= Data for review =
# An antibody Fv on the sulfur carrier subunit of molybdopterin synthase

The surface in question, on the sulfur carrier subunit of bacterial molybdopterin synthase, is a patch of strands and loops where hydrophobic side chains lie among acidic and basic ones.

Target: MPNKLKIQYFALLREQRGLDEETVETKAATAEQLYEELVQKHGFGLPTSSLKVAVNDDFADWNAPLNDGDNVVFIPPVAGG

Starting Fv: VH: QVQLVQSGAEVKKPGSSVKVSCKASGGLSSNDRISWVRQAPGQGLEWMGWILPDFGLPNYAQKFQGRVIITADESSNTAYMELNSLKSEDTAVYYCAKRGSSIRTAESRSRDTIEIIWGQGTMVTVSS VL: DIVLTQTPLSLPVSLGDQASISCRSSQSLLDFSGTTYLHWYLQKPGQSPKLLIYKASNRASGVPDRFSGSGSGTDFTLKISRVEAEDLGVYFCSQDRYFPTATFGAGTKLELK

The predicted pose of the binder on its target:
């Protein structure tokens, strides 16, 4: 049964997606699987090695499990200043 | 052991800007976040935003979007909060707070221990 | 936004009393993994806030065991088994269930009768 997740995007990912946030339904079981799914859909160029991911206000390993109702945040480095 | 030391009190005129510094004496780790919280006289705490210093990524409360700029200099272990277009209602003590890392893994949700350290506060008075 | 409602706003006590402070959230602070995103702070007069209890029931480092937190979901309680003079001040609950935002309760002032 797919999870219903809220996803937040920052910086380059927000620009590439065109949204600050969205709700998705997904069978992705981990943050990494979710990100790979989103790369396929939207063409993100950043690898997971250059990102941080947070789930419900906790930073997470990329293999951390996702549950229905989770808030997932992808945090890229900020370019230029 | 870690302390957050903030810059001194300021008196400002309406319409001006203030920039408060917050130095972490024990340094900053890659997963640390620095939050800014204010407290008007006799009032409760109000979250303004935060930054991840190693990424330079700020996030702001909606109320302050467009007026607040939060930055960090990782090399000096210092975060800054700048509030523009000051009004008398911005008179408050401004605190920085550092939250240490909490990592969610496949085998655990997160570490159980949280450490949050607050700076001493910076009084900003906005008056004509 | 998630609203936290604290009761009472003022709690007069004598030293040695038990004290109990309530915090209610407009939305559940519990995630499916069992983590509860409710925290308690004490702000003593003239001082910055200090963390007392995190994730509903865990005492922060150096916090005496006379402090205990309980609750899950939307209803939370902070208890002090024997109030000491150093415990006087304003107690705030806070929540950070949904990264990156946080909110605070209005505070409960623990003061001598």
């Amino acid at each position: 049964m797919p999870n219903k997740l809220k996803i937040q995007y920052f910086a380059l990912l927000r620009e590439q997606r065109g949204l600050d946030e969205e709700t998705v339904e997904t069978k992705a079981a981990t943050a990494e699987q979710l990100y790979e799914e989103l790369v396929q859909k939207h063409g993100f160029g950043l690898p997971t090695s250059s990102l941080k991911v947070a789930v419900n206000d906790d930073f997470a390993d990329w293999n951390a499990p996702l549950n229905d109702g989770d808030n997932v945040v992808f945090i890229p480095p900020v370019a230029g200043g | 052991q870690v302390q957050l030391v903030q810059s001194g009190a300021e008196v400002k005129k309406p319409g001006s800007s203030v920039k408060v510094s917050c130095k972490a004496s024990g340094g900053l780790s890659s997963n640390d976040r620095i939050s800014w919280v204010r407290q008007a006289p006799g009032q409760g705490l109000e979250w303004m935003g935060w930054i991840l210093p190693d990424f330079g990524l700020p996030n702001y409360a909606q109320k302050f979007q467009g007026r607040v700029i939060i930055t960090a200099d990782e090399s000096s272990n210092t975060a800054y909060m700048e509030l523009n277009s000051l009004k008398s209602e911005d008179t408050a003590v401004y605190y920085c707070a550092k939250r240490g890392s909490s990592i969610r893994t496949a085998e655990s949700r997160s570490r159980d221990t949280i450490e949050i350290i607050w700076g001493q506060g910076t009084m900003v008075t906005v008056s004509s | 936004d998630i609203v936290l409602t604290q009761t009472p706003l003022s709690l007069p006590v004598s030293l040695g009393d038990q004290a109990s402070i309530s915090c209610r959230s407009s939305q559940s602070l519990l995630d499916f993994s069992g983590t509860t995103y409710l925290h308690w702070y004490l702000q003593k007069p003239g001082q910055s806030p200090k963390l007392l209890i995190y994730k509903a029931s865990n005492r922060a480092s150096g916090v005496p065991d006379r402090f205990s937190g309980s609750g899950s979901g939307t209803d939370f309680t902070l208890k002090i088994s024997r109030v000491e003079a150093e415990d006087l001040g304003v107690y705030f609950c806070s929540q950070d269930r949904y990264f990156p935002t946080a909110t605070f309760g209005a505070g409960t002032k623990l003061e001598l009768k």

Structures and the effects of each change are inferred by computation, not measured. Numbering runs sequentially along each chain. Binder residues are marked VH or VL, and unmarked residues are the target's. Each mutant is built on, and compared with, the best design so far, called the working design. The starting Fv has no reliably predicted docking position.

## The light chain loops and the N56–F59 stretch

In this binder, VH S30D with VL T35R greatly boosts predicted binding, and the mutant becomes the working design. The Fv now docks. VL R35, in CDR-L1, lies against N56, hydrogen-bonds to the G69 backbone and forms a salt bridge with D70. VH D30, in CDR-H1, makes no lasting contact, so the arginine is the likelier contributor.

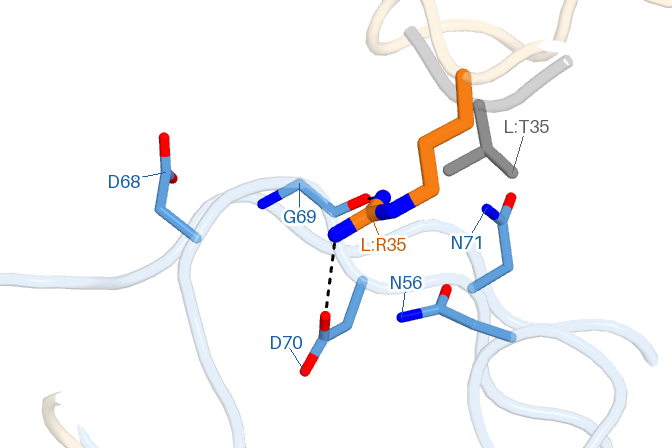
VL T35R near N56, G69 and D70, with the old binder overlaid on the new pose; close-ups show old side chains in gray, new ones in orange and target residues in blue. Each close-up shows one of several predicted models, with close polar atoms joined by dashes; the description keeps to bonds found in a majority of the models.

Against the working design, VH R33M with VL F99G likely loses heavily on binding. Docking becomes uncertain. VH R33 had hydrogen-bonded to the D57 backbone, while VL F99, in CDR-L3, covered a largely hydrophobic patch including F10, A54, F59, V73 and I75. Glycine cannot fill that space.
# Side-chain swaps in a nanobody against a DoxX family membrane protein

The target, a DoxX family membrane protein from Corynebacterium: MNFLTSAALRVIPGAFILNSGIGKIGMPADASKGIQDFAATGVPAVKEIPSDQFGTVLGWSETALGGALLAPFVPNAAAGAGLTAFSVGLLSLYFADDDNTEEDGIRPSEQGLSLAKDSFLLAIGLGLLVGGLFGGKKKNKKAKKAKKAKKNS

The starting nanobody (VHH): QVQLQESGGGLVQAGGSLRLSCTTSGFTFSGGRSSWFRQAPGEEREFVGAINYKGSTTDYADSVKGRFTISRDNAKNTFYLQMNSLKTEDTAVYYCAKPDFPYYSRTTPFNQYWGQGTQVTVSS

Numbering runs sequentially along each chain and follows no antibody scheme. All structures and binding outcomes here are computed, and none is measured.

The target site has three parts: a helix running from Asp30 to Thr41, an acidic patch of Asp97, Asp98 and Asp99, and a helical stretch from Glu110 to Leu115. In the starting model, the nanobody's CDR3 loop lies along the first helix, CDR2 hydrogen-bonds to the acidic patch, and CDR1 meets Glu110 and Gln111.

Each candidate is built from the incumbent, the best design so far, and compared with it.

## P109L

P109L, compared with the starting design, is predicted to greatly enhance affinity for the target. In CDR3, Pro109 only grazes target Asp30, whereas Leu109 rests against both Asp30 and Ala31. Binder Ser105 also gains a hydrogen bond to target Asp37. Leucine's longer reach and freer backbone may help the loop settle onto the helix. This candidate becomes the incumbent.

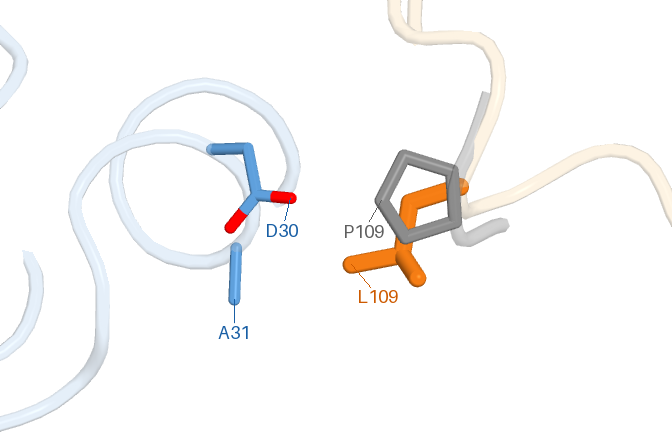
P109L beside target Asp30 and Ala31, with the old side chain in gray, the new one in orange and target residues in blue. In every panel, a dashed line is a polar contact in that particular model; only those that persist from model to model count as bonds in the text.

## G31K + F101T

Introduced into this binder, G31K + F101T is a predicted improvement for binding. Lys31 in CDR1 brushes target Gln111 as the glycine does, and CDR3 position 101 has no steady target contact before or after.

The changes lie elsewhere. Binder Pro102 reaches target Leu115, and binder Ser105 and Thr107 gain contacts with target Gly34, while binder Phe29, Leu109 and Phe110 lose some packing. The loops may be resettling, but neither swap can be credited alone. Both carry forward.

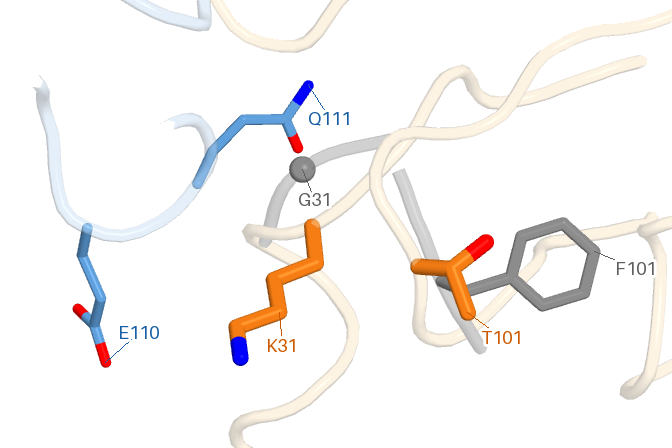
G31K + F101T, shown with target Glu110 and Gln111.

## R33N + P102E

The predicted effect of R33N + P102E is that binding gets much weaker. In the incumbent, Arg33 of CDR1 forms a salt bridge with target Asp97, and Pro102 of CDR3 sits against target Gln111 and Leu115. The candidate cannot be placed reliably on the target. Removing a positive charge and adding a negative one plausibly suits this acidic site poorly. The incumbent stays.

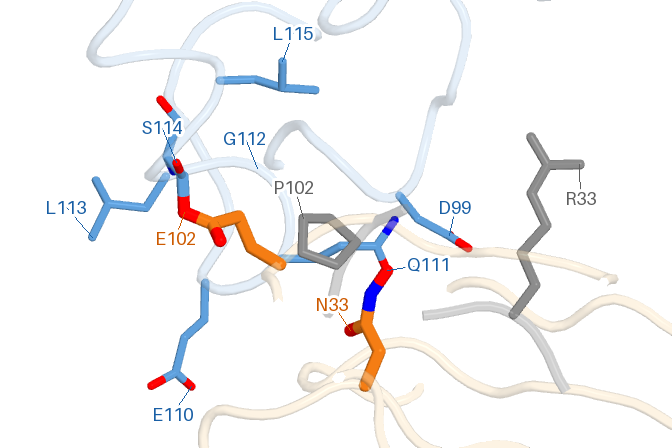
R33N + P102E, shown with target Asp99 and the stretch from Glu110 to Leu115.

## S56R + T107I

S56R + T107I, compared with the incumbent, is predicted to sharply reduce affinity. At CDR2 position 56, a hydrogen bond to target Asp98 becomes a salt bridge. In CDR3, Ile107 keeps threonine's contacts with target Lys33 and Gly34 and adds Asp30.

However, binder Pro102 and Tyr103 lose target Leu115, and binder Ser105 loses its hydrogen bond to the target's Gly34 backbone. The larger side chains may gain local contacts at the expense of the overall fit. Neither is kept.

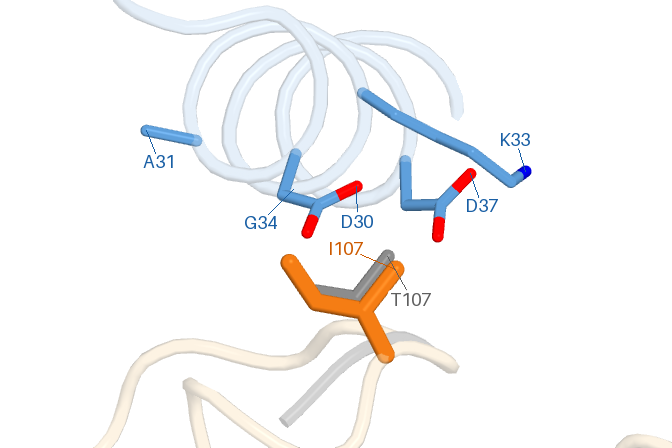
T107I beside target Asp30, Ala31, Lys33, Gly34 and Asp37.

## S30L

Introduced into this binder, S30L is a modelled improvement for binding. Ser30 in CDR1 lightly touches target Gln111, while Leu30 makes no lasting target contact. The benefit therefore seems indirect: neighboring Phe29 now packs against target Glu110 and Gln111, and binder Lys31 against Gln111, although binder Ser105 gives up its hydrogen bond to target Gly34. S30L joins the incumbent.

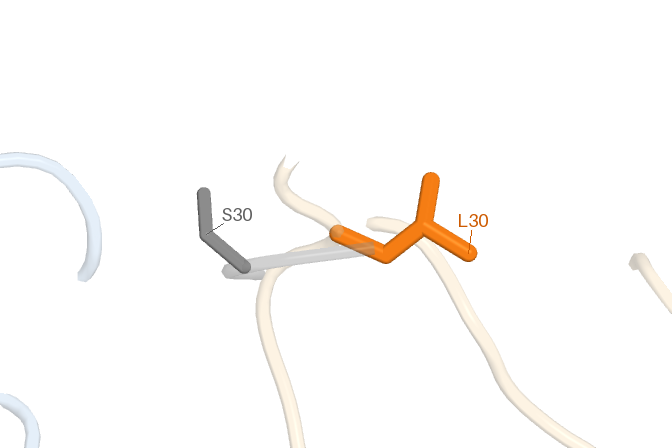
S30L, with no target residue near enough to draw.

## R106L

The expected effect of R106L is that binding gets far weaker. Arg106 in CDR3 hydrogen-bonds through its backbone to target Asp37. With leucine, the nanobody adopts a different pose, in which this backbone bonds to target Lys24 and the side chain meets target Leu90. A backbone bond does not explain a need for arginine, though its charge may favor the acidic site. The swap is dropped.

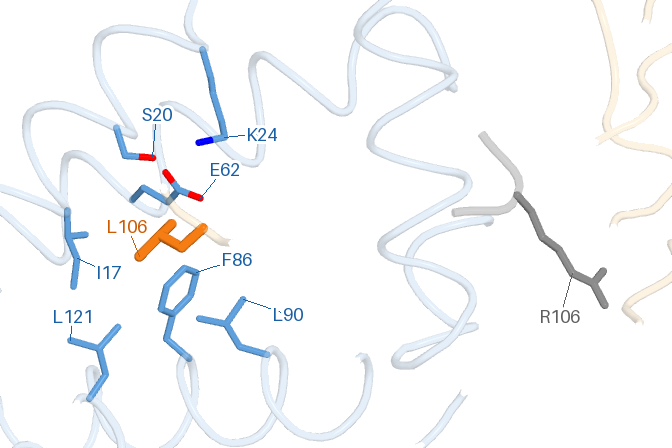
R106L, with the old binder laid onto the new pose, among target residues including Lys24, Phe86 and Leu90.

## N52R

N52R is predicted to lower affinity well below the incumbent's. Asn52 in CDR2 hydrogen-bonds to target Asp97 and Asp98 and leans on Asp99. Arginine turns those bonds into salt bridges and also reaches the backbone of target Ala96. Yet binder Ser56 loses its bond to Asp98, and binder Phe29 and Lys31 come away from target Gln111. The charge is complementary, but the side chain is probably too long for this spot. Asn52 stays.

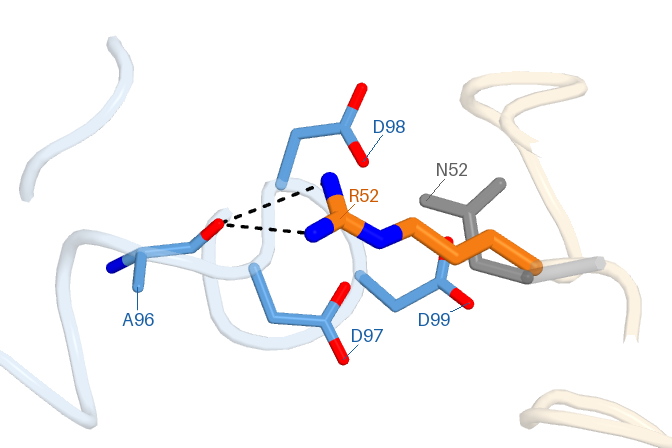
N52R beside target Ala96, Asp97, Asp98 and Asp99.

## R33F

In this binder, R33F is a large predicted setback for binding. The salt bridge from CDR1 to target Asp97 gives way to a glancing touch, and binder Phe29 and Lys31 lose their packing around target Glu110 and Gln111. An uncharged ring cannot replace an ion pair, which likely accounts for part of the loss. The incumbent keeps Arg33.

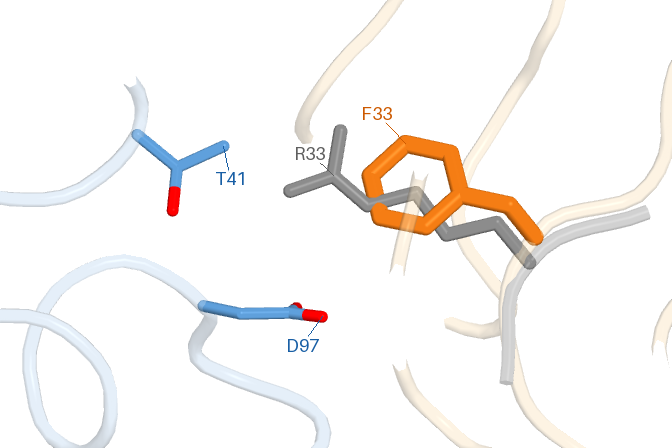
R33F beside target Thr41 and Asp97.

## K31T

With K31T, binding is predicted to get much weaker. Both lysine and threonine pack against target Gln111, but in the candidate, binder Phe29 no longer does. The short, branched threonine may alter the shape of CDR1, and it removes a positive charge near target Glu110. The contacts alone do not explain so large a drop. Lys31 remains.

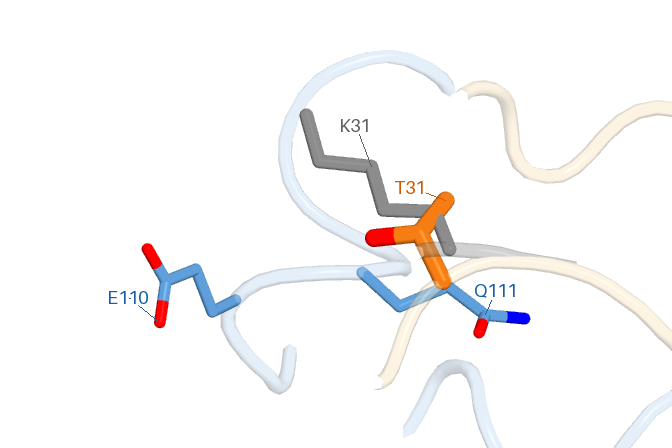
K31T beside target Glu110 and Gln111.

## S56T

= Aim of the task =
Please output exactly the lines between the one holding "The target, a" and the one holding "The starting nanobody" in the records above, inclusive, and nothing more.

= Output of the task =
The target, a DoxX family membrane protein from Corynebacterium: MNFLTSAALRVIPGAFILNSGIGKIGMPADASKGIQDFAATGVPAVKEIPSDQFGTVLGWSETALGGALLAPFVPNAAAGAGLTAFSVGLLSLYFADDDNTEEDGIRPSEQGLSLAKDSFLLAIGLGLLVGGLFGGKKKNKKAKKAKKAKKNS

The starting nanobody (VHH): QVQLQESGGGLVQAGGSLRLSCTTSGFTFSGGRSSWFRQAPGEEREFVGAINYKGSTTDYADSVKGRFTISRDNAKNTFYLQMNSLKTEDTAVYYCAKPDFPYYSRTTPFNQYWGQGTQVTVSS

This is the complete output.